Foto: Ilustración tomada de Internet/miviterbo.com

Con frecuencia me abordan para que dé mi opinión sobre determinados situaciones, y me cuestionan porque no hago críticas sobre tal o cual tema. Mis detractores hacen mofa porque no comento sobre (lo que para ellos) son “las cosas negativas que pasan en el pueblo” y quieren que me convierta en “el sentir general”, que escriba sobre lo que me comentan, pero que no diga quien lo dijo. ¡Qué tal!

Respeto este criterio, y aunque muchas veces quienes critican tiene la razón, la mayoría de las veces se hace por apasionamiento político y se dicen cosas sin tener fundamento, sin haber analizado el porqué de la cuestión.

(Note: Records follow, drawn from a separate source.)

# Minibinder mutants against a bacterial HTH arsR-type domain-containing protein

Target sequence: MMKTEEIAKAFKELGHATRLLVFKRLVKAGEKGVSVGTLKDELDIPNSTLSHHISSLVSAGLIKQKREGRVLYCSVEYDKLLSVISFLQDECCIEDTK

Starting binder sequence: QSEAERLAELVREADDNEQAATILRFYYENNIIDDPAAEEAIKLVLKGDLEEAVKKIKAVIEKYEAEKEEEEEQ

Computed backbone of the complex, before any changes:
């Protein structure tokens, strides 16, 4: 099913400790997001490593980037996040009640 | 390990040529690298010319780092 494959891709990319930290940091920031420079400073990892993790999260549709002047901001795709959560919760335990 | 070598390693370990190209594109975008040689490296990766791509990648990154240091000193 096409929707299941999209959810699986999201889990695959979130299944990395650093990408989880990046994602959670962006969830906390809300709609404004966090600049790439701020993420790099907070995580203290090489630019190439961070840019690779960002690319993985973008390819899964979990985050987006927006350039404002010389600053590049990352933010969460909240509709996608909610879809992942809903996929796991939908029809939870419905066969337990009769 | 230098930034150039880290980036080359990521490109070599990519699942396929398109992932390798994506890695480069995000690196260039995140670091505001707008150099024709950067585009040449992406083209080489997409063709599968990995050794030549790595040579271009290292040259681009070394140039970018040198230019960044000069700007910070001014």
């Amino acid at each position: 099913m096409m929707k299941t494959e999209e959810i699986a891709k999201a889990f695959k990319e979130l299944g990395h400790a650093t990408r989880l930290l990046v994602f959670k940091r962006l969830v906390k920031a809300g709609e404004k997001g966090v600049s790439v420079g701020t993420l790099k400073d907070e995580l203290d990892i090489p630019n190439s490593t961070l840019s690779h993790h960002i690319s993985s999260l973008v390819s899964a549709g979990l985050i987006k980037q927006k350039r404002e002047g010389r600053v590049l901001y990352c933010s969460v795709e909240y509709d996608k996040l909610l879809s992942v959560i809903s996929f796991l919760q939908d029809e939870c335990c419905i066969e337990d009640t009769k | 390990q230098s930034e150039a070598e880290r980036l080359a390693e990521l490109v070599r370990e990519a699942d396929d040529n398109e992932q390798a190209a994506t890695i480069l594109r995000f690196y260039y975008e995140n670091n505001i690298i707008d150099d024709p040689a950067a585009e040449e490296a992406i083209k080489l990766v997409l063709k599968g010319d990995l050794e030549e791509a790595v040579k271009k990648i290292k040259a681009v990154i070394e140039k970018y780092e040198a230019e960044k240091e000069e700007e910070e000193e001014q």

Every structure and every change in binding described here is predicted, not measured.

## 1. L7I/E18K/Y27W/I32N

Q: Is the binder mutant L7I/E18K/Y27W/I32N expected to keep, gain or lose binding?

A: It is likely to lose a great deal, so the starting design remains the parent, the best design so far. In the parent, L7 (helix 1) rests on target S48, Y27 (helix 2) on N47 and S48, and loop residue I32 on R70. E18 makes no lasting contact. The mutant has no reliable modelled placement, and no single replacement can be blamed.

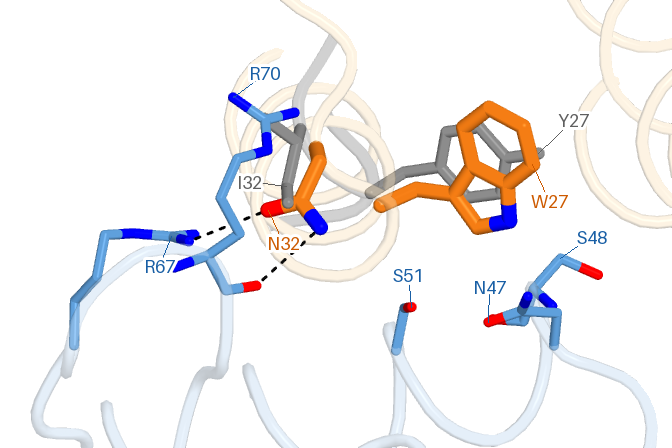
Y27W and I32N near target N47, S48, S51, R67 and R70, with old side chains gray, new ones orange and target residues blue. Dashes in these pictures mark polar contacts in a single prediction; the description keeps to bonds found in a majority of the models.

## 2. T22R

Criticar no es malo, más aun, una crítica oportuna y sin sesgamientos, es buena, pero teniendo en cuenta que no existen críticas constructivas, pues toda crítica destruye el ánimo de quien la recibe, y estando seguro que quienes critican, la mayoría de las veces son los que menos hacen, desde muy temprano en mi vida (y eso hace ya muchos años), decidí por todo motivo no ser causa del problema, sino parte de la solución, y soy un convencido que aunque no se comparten ciertas cosas, no quiere decir que todo es malo.

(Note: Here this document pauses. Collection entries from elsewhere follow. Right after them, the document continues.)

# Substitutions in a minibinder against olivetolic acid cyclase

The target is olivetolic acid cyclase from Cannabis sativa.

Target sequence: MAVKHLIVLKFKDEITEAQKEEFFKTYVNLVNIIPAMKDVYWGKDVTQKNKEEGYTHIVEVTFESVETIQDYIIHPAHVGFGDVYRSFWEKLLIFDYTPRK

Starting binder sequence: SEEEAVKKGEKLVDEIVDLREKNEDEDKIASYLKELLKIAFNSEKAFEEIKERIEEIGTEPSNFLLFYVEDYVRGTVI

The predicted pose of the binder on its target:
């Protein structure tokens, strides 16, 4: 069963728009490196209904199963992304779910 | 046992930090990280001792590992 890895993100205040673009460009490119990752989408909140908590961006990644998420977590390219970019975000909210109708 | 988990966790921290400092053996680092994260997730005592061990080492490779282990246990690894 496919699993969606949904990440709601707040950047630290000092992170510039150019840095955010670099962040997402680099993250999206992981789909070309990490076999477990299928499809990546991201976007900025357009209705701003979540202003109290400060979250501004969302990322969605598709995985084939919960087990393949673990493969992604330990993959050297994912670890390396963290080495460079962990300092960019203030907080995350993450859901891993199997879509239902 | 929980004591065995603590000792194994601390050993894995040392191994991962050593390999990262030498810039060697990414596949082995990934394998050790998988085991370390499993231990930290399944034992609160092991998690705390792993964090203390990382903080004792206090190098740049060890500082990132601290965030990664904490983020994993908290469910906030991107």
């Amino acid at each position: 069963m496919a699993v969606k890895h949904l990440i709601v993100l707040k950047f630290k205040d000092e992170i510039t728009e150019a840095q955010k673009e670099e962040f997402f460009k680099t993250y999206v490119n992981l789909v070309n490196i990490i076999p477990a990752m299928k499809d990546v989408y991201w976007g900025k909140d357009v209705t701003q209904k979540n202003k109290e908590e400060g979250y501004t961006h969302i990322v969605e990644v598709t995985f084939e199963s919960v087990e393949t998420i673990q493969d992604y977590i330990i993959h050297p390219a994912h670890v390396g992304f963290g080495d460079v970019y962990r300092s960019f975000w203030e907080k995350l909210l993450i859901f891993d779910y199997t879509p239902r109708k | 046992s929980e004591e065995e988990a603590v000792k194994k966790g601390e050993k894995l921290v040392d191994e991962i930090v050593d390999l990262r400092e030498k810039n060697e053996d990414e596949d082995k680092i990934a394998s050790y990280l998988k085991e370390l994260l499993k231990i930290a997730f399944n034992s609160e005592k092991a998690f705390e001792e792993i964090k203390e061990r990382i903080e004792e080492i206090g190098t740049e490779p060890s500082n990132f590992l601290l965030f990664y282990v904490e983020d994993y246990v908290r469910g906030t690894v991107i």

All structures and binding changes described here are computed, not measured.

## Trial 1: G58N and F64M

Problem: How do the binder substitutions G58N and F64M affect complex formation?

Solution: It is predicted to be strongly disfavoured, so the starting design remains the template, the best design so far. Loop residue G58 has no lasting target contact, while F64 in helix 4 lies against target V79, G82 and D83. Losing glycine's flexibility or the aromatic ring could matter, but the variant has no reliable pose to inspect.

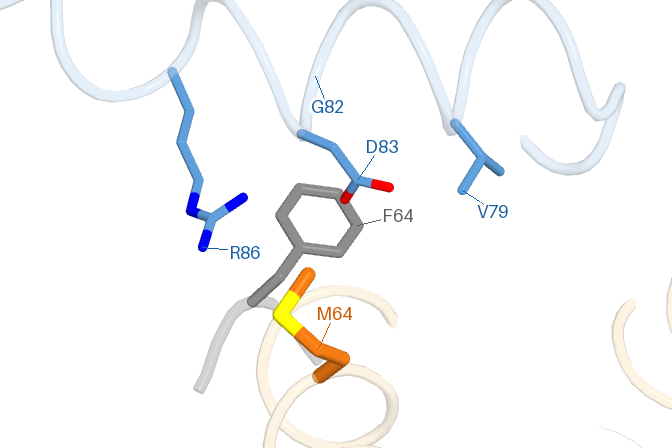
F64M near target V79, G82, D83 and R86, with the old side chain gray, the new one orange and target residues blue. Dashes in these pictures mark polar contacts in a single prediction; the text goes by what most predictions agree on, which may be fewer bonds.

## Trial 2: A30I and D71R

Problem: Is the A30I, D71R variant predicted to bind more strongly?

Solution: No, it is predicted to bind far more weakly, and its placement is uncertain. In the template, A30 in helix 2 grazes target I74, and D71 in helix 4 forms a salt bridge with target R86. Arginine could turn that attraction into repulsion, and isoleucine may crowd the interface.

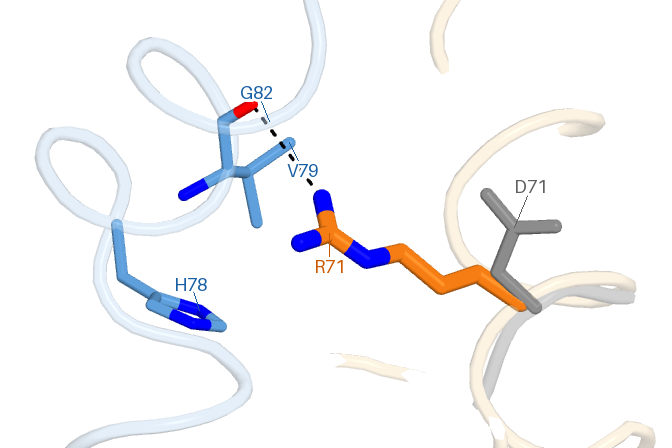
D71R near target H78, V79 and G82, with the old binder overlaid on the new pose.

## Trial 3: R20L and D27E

Siempre ha sido mi objetivo de vida, difundir los aspectos positivos de mi comunidad, buscando así incentivar en las nuevas generaciones el sentido de pertenencia, el deseo de progreso, el amor a la patria chica. Es por eso que… en mis publicaciones, registro siempre personajes dignos de imitar, dignos de admirar, que en nuestra comunidad son muchos, las buenas acciones, las producciones que nos llenan de orgullo.

Siento mucho discrepar con mis críticos de turno, pero no cambiaré de criterio, aunque sea motivo de mofa de mis detractores. Pero repito, quien critica no es una mala persona. Respeto el sentir crítico de los ciudadanos inconformes, pero no lo comparto y menos cuando la crítica se quiere hacer a través de terceras personas sin asumir responsabilidad por aquello de: “digo esto, pero no estoy interesado en que se conozca mi nombre”. Y aquí es bueno recordar el dicho de los viejos: cada uno debe orinar por su pipí.

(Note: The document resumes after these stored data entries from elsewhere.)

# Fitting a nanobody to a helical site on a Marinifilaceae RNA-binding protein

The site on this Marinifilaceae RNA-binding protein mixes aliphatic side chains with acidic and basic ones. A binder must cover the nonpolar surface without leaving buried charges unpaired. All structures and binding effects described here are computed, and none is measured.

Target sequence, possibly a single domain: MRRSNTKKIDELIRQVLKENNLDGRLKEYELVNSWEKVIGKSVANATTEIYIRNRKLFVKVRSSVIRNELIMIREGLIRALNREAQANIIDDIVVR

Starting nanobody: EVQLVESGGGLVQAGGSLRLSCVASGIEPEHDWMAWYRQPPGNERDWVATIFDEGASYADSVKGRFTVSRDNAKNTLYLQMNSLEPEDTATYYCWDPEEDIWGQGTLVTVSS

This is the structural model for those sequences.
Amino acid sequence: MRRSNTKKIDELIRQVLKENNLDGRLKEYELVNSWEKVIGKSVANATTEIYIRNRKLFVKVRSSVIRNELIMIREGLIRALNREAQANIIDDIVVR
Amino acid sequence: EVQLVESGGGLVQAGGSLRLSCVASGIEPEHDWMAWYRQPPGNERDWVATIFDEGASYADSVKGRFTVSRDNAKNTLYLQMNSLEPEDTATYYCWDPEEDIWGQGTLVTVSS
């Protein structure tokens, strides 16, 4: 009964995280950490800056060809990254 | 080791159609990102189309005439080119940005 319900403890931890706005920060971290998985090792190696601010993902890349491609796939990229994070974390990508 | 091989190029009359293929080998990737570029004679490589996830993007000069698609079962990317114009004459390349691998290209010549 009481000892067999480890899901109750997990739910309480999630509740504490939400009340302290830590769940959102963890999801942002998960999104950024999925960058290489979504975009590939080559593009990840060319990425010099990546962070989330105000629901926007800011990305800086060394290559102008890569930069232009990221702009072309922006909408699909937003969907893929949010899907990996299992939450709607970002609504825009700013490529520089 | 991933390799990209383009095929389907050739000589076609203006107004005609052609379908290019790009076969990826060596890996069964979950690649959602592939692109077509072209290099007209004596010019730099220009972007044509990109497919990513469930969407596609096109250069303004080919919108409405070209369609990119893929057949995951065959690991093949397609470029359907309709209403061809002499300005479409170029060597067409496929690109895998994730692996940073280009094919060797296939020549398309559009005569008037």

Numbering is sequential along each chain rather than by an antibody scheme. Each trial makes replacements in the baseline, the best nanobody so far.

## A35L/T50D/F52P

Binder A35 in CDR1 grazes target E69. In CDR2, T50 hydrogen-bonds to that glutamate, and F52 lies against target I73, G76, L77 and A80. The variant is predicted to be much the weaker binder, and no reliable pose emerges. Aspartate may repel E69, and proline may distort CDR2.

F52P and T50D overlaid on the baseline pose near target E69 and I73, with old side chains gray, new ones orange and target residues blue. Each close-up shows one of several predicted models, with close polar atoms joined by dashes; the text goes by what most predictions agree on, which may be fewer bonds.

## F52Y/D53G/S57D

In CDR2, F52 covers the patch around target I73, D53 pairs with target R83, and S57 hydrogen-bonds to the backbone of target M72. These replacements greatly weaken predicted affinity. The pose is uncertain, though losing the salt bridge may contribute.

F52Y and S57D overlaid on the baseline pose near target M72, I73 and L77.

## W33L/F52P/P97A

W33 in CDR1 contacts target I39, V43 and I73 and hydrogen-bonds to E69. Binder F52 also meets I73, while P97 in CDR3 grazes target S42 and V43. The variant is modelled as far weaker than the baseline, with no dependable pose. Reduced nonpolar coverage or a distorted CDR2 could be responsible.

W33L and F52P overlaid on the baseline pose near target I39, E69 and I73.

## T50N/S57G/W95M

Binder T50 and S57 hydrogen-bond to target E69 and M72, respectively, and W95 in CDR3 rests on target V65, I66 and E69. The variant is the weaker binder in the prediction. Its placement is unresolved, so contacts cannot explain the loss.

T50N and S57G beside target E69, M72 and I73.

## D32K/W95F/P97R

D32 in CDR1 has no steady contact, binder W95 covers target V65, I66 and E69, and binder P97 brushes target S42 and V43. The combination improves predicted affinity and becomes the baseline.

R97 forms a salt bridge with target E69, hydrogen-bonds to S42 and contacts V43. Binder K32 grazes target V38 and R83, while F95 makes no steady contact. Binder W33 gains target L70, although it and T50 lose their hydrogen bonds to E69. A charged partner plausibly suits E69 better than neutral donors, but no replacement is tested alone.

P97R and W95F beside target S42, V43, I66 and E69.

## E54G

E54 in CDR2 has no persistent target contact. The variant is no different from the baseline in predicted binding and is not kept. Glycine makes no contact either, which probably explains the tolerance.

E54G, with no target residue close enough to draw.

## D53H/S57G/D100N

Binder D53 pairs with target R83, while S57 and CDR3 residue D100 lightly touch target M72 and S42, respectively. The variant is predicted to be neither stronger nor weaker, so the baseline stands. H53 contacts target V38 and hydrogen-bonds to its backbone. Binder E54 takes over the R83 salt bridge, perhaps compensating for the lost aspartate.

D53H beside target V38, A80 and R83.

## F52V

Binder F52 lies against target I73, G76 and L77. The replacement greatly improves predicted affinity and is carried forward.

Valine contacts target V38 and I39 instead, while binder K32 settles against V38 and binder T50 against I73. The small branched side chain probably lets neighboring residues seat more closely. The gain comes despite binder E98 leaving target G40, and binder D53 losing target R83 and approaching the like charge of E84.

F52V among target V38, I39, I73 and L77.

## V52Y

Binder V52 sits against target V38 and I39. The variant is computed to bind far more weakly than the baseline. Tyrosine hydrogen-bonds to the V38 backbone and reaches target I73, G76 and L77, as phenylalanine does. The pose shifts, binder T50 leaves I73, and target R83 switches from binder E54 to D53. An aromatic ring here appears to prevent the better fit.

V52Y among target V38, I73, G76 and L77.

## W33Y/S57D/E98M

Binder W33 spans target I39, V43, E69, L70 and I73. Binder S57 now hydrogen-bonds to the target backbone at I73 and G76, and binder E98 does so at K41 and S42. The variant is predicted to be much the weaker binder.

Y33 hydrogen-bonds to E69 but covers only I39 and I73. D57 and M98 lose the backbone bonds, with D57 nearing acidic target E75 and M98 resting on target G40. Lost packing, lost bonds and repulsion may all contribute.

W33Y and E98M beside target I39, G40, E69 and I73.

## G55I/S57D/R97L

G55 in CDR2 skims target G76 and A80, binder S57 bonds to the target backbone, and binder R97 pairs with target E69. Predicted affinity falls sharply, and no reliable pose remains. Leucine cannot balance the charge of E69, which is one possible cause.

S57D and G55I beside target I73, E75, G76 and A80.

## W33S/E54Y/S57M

Y…por favor, la propiedad del idioma es exigente, tengamos en cuenta que cuando la crítica va a favor de lo realizado es constructiva, pues alimenta el ánimo de la persona que lo recibe; pero cuando va en contra o “trata de mejorar lo realizado”, sin duda es una crítica formativa, pero no tengamos dudas de que destruye el ánimo de quien la recibe.